The blending of butyl reclaimed rubber with butyl rubber is used to produce high-air-tightness rubber products such as automobile and motorcycle inner tubes, tire air-tightness layers, vulcanization bladders, as well as heat-resistant rubber products such as heat-resistant rubber sheets and heat-resistant conveyor belts, and corrosion-resistant products such as anti-corrosion linings. This approach can effectively reduce raw material costs while ensuring product quality. Compared with butyl reclaimed rubber, butyl rubber is more difficult to mix and is prone to several issues during the mixing process.

1. Molecular Structure and Mixing Characteristics of Butyl Rubber

Butyl rubber is a copolymer of isobutylene and a small amount of isoprene. It is a highly saturated rubber with no double bonds in its molecular structure, offering excellent aging resistance and chemical corrosion resistance. Butyl rubber exhibits high cold flow, and the dispersion of compounding ingredients is challenging. Therefore, special attention must be paid to controlling process parameters during mixing. Common mixing methods for butyl rubber include the feed-stock method and the thin-pass method, which promote uniform dispersion of compounding ingredients and improve the uniformity of the rubber compound.

2. Common Problems in Butyl Rubber Mixing

(1) Issues such as roll release, sticking to rolls, and dispersion failure in highly filled compounds during butyl rubber mixing

Roll release during butyl rubber mixing can be resolved by appropriately lowering the roll temperature. Sticking to rolls can be addressed by increasing the temperature or adding roll-release agents (such as zinc stearate or low-molecular-weight polyethylene). For dispersion failure in highly filled compounds, it can be managed by increasing the batch capacity or using the reverse mixing method. It is important to note that due to the high saturation of butyl rubber, no other raw rubbers should be mixed in during processing to avoid affecting the quality of the compound. The equipment must be thoroughly cleaned before mixing.

(2) Premature vulcanization of butyl rubber

Butyl rubber may undergo premature vulcanization during mixing due to localized overheating or excessive accelerator dosage. Strictly control the mixing temperature, and rationally select and reduce the amount of accelerator added.
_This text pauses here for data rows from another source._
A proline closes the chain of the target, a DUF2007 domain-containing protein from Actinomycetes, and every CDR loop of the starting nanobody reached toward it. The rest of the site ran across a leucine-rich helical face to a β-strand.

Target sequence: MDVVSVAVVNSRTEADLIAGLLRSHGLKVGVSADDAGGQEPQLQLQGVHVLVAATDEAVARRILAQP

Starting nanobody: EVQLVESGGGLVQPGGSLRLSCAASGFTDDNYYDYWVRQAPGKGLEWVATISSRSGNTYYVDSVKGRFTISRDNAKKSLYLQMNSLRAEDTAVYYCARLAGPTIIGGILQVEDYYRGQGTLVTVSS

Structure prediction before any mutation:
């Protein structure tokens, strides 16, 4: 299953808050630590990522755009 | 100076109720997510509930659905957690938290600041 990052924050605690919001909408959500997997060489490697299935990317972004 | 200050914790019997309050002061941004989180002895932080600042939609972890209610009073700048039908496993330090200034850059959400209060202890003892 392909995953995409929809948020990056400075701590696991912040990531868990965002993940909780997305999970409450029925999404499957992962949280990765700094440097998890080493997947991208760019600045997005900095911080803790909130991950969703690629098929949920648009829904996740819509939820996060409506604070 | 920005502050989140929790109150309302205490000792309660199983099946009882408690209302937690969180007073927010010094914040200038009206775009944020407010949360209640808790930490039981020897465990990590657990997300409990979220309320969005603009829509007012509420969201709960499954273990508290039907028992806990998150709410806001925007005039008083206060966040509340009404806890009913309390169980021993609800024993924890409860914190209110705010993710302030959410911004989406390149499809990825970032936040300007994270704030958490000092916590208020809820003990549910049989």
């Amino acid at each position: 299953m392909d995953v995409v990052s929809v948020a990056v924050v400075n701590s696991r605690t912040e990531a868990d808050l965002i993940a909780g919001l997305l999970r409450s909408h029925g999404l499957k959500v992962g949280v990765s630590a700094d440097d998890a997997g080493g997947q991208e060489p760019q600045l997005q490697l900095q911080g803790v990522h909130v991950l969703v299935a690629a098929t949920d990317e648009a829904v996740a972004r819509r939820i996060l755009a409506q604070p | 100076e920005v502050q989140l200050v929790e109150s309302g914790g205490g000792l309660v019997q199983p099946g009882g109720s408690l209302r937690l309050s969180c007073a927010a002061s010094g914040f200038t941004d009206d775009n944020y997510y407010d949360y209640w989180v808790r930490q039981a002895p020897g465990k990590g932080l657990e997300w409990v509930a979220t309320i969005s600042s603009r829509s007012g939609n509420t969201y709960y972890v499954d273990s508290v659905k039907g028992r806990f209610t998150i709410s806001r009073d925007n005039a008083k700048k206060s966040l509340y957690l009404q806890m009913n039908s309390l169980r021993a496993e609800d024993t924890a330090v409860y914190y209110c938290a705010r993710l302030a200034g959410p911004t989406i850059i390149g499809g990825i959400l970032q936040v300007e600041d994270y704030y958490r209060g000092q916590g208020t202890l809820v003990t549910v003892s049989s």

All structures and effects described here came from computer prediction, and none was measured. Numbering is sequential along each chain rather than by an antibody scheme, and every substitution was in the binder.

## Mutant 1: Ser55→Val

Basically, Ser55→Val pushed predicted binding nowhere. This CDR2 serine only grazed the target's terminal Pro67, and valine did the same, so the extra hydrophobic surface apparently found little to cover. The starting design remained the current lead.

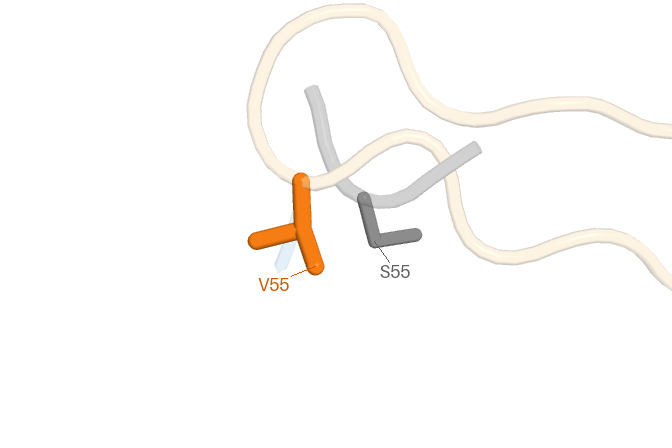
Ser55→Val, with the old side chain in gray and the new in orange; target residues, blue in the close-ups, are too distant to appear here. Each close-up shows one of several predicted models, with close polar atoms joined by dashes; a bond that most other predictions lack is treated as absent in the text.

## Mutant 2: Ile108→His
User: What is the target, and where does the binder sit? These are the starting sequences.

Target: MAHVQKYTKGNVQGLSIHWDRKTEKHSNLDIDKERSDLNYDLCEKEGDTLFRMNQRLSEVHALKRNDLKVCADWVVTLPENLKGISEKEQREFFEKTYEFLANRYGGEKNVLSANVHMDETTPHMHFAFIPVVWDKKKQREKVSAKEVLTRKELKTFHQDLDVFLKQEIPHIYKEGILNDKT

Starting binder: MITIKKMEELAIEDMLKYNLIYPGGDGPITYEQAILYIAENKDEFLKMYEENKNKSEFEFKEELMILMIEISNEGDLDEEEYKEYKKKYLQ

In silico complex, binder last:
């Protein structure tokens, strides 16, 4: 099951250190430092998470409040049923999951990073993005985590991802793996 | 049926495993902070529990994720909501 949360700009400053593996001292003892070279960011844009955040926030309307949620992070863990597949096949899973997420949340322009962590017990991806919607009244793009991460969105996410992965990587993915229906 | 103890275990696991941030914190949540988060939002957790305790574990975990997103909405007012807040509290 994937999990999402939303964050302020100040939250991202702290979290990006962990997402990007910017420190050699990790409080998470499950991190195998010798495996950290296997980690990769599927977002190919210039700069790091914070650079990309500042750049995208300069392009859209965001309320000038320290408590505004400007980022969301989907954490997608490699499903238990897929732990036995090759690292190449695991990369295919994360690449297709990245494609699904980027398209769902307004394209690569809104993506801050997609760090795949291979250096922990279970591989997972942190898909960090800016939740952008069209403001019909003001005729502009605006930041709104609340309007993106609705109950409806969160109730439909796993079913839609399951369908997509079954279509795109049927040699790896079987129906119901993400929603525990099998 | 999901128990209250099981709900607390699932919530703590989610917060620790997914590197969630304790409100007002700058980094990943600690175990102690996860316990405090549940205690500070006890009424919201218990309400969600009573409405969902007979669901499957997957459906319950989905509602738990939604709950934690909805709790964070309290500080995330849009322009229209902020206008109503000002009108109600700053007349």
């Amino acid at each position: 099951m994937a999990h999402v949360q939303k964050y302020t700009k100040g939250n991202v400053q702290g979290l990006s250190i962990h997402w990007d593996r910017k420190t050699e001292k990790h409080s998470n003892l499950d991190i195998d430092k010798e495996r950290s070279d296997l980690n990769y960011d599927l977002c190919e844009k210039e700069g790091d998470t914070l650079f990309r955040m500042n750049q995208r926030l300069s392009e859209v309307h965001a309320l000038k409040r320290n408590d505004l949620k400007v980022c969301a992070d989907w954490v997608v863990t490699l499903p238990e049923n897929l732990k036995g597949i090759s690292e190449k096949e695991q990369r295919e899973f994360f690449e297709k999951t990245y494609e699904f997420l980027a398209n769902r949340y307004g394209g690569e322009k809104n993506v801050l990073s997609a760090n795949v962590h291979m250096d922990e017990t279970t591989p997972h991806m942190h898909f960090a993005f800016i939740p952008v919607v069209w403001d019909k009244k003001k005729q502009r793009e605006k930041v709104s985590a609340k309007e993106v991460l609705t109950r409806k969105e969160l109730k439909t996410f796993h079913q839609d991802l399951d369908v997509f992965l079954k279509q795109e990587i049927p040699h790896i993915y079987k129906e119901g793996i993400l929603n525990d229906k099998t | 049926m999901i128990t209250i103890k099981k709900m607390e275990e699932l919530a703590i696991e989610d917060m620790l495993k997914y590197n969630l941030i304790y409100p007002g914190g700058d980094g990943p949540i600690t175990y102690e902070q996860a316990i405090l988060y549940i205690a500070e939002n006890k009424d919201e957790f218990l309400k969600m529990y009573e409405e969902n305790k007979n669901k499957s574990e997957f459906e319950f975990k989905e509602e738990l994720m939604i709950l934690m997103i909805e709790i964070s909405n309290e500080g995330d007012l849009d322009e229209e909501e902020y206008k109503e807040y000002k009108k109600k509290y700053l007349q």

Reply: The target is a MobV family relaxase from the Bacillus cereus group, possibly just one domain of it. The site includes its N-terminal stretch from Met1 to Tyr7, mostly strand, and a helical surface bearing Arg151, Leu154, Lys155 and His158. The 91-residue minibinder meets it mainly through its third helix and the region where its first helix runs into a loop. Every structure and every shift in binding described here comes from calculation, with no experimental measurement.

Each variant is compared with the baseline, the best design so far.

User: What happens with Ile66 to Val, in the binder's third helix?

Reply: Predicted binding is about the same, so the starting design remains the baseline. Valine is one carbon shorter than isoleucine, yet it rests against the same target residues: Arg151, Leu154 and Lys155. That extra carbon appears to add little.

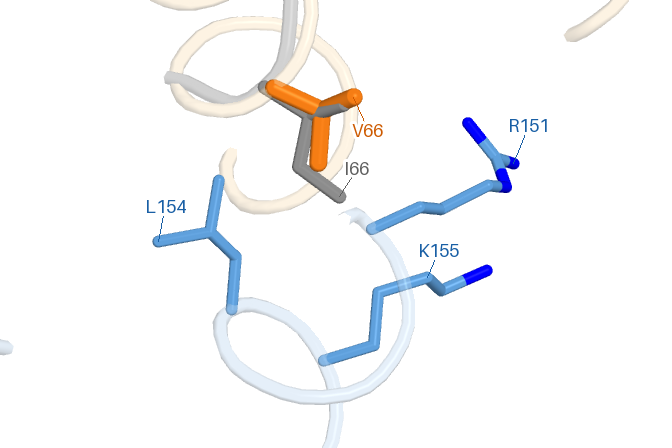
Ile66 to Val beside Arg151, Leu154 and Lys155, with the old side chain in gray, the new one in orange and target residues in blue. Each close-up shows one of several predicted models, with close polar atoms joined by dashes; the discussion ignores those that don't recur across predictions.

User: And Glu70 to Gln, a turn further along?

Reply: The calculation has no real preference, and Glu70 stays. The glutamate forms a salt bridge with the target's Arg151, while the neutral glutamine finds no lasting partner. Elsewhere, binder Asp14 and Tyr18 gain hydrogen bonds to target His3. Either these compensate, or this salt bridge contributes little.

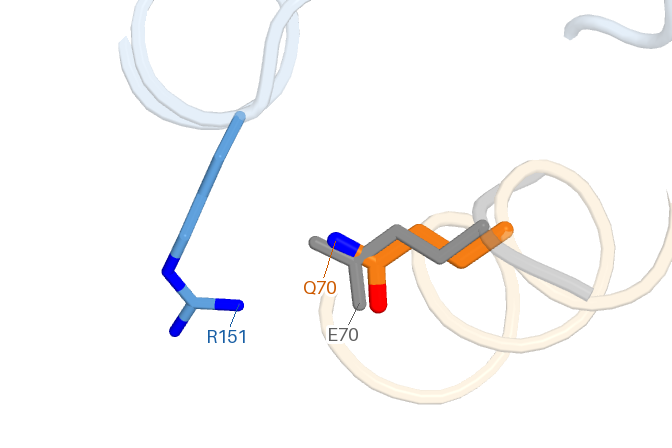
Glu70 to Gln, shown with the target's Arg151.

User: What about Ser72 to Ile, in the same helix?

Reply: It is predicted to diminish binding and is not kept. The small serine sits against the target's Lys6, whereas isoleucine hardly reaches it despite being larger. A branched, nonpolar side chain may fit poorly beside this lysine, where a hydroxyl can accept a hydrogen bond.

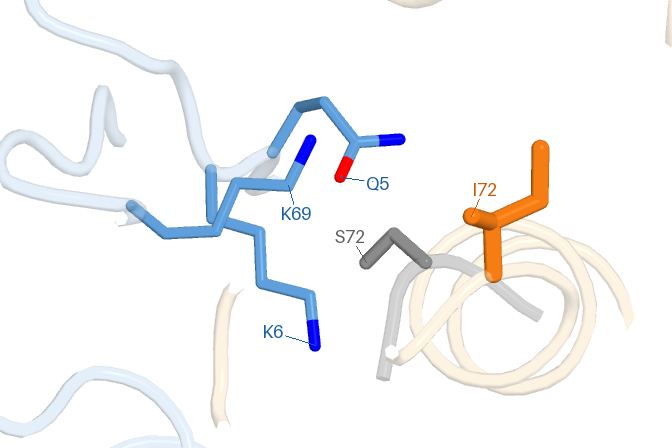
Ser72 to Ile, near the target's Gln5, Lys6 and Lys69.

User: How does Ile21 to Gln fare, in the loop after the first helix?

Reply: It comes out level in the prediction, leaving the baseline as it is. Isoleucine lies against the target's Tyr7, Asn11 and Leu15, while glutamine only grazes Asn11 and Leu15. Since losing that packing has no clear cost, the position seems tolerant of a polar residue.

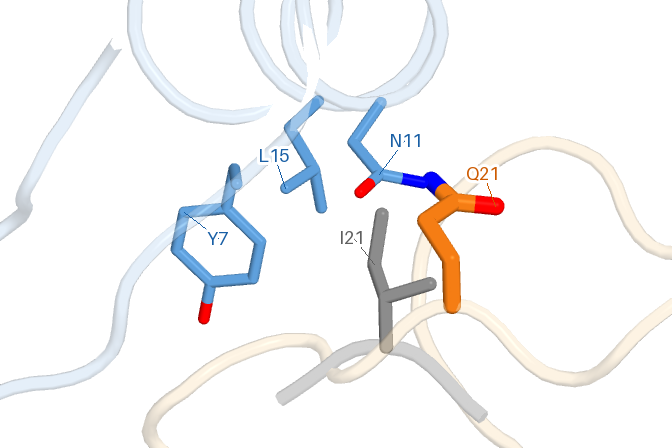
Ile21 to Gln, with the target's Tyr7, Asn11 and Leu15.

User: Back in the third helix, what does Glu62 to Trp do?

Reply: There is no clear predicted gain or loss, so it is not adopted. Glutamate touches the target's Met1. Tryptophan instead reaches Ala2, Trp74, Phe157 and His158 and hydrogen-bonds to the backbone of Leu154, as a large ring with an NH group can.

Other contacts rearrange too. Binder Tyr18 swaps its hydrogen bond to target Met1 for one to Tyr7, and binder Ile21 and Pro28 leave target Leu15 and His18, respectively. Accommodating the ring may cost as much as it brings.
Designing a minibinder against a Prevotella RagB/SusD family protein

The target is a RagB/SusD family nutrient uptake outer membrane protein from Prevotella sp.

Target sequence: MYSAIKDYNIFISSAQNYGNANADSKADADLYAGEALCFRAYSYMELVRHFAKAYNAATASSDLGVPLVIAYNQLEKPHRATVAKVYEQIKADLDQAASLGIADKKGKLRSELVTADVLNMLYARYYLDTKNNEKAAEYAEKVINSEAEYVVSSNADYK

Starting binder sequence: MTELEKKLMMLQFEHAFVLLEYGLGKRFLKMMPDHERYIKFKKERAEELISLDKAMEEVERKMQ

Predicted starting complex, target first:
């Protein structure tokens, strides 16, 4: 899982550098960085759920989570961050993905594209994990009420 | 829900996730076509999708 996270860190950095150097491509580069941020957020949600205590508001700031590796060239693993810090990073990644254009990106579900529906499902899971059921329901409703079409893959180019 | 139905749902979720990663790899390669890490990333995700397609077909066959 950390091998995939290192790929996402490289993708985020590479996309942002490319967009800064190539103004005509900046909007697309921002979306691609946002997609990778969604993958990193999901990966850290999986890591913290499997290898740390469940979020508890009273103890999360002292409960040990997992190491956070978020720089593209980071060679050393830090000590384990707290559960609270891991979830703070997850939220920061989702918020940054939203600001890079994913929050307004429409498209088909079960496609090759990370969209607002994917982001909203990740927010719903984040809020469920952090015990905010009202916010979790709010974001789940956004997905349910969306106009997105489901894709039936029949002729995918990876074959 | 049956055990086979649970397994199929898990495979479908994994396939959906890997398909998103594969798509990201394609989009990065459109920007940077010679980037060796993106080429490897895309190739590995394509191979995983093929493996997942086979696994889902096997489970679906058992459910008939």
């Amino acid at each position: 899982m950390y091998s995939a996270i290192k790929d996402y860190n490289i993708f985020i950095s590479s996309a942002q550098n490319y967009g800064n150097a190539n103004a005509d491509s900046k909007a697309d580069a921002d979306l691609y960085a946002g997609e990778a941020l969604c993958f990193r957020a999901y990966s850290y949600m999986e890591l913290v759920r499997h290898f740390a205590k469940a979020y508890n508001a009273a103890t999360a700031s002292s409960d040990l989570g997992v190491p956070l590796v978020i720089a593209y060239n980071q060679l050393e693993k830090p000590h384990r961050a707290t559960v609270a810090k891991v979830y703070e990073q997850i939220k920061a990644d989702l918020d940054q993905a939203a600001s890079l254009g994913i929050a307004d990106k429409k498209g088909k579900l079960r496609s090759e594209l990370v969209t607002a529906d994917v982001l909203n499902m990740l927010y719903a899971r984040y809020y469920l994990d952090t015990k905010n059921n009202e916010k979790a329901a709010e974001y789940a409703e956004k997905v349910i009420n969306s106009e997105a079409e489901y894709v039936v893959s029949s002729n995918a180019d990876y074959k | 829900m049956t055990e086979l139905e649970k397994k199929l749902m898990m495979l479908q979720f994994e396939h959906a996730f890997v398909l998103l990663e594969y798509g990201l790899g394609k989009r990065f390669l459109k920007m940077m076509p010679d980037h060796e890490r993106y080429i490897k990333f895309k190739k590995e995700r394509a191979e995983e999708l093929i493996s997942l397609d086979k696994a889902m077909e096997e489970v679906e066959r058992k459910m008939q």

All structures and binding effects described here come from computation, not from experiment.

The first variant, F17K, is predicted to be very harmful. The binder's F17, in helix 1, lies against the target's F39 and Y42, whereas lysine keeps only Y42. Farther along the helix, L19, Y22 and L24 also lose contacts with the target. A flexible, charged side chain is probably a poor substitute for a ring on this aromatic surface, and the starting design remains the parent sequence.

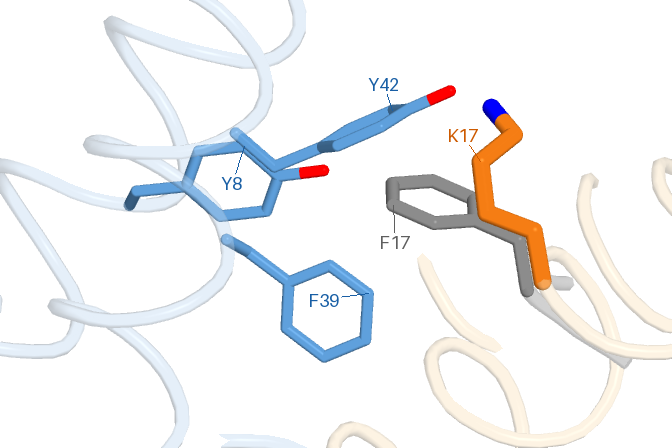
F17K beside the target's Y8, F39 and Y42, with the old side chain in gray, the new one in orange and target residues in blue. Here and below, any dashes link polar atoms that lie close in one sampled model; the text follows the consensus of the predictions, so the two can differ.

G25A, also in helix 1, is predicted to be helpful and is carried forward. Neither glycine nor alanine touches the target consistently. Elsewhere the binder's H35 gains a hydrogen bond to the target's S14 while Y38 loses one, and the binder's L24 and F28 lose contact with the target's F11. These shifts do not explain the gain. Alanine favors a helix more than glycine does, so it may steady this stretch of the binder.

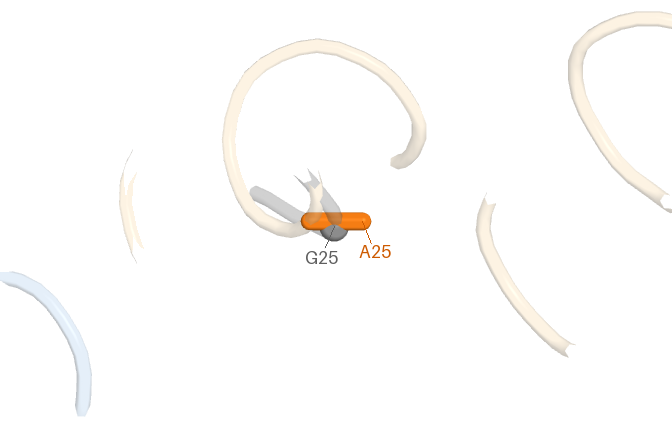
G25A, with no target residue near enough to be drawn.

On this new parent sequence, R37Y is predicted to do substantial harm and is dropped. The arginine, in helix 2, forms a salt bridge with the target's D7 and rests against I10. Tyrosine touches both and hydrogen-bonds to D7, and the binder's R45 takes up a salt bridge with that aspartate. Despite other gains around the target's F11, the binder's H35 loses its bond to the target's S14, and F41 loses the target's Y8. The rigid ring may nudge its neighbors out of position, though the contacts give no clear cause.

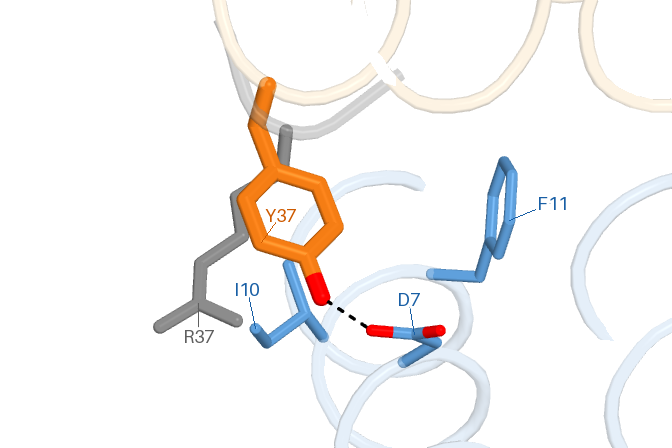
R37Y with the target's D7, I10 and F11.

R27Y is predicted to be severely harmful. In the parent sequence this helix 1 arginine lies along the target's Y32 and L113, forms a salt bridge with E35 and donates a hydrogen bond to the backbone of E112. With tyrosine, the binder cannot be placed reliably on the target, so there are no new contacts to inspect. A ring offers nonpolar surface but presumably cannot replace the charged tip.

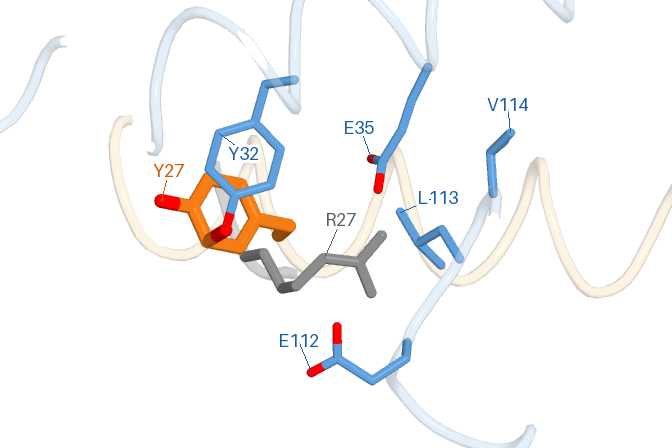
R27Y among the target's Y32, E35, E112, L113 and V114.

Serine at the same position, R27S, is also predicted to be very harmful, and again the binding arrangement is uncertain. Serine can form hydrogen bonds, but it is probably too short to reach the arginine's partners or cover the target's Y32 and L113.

It is recommended to use accelerators with slow temperature rise characteristics to minimize heat accumulation and prevent premature vulcanization.

(3) Uneven mixing of butyl rubber

Improper mixing parameter settings or incorrect equipment usage can easily lead to poor dispersion of fillers in butyl rubber, resulting in inconsistent physical properties. Adjust the temperature and speed of the mixer appropriately, and regularly inspect the mixer's screw and rotor to avoid operational errors caused by wear. Control the heating rate during mixing and regulate the addition speed of powdered fillers to ensure uniform dispersion within the base material.

(4) Poor surface smoothness of butyl rubber

Uneven filler distribution and improper selection of plasticizers during butyl rubber mixing can lead to rough surfaces on the mixed product. Use fillers with good dispersibility, such as highly dispersible silica, and ensure that the plasticizer is fully absorbed during the mixing process.